Weinig ‘echte’ armen in Nederland
We hebben het in Nederland nog niet zo slecht. Onze koopkracht stijgt al vier decennia vrijwel onafgebroken. In die periode is het percentage huishoudens met de laagste inkomens fors afgenomen.
Dat blijkt uit cijfers die statistiekbureau CBS en de Universiteit Leiden donderdag hebben gepubliceerd. Tussen 1977 en 2020 is de koopkracht van Nederlanders met 44 procent gestegen, gerekend vanaf het dal in 1985 zelfs met 58 procent. Dat betekent dat mensen in doorsnee meer goederen en diensten konden kopen.
De onderzoekers harken in hun berekeningen de inkomsten van alle leden van huishoudens bij elkaar en trekken daar betaalde premies en belastingen vanaf. Het zogeheten besteedbaar huishoud- inkomen dat hieruit resteert rekenen ze vervolgens toe aan individuele personen. Over de jaren heen corrigeren ze die cijfers ook nog eens voor prijsontwikkeling, zodat per saldo een goede vergelijking mogelijk is tussen bijvoorbeeld 1977 en 2020 en tussen mensen die van een uitkering leven en anderen met een topinkomen.
In die ruim veertig jaar is de koopkracht maar twee keer gedaald.
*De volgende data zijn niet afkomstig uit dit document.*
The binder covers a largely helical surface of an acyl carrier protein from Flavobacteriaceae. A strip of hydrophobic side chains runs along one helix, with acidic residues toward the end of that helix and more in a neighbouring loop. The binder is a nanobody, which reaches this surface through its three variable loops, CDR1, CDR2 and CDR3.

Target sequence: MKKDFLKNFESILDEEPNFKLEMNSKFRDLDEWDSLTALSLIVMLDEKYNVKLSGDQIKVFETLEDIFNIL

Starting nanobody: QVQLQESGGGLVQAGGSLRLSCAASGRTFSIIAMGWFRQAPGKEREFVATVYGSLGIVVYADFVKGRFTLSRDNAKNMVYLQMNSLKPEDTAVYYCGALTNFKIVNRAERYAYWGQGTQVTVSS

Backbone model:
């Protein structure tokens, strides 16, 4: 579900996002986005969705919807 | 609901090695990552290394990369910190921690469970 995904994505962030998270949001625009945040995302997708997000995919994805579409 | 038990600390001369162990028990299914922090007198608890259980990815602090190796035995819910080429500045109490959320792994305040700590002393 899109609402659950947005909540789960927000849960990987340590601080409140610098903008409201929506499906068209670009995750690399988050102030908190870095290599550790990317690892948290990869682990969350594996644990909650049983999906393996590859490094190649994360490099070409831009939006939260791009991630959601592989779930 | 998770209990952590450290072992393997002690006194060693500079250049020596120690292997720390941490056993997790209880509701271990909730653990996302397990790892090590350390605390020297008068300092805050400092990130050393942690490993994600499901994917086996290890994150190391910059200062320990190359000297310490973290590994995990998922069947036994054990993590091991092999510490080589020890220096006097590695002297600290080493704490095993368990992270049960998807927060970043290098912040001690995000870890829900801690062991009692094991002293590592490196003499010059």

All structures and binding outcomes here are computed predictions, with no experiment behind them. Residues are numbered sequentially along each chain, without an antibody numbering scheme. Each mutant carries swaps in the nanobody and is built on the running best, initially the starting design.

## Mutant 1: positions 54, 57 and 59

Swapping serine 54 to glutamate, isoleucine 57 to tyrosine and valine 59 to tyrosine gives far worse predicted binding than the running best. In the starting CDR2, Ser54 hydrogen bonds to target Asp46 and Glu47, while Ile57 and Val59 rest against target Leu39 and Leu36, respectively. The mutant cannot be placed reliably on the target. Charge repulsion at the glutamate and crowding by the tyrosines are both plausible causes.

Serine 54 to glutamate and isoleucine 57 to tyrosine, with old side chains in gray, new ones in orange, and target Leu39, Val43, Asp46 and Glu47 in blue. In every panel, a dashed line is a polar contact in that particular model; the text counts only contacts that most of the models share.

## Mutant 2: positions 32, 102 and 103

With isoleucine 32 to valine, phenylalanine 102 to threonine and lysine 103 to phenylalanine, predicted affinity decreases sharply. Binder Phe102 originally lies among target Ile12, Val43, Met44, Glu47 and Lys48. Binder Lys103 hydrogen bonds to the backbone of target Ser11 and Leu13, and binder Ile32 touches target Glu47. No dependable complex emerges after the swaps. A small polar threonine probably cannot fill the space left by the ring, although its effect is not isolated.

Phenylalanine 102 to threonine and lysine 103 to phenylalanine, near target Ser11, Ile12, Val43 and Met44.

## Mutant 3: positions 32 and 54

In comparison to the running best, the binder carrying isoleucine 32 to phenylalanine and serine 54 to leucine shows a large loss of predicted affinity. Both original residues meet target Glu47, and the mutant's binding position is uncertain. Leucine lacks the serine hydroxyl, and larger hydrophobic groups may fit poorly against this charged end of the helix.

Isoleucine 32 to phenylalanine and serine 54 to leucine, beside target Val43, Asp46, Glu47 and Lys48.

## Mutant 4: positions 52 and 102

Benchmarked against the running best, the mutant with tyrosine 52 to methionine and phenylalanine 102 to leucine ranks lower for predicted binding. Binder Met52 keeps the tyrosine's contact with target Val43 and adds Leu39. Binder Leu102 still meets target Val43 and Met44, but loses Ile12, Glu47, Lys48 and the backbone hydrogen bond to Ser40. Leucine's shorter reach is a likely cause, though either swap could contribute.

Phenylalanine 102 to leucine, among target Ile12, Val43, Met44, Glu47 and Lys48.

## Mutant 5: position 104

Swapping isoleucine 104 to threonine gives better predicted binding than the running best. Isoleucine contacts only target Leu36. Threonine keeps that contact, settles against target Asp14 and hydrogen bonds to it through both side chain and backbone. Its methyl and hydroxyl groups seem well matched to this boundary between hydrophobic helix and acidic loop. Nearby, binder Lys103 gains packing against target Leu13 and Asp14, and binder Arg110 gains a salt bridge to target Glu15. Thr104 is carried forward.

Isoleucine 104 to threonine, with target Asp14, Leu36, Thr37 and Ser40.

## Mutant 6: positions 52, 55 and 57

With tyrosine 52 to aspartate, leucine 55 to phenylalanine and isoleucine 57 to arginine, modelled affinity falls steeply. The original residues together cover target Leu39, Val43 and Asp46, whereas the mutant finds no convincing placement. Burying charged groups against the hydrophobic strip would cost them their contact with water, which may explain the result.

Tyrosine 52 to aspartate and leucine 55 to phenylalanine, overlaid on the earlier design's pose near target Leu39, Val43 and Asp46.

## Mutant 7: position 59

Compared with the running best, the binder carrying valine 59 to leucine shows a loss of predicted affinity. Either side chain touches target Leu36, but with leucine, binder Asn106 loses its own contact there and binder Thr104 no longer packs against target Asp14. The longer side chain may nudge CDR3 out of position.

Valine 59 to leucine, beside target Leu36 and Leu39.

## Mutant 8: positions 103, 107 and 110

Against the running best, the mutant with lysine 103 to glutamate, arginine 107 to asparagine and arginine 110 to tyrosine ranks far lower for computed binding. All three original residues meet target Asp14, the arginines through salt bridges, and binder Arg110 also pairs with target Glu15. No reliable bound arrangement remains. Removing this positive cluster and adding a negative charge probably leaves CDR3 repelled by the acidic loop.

Begin jaren tachtig kampte de Nederlandse economie met de gevolgen van de oliecrises van de jaren zeventig. Tussen 2009 en 2013 eiste de financiële crisis haar tol. In het coronajaar 2020 nam de koopkracht van de Nederlanders met 2,2 procent toe. Volgens de onderzoekers is dat te danken aan cao-loonafspraken, fiscale maatregelen en de coronasteun.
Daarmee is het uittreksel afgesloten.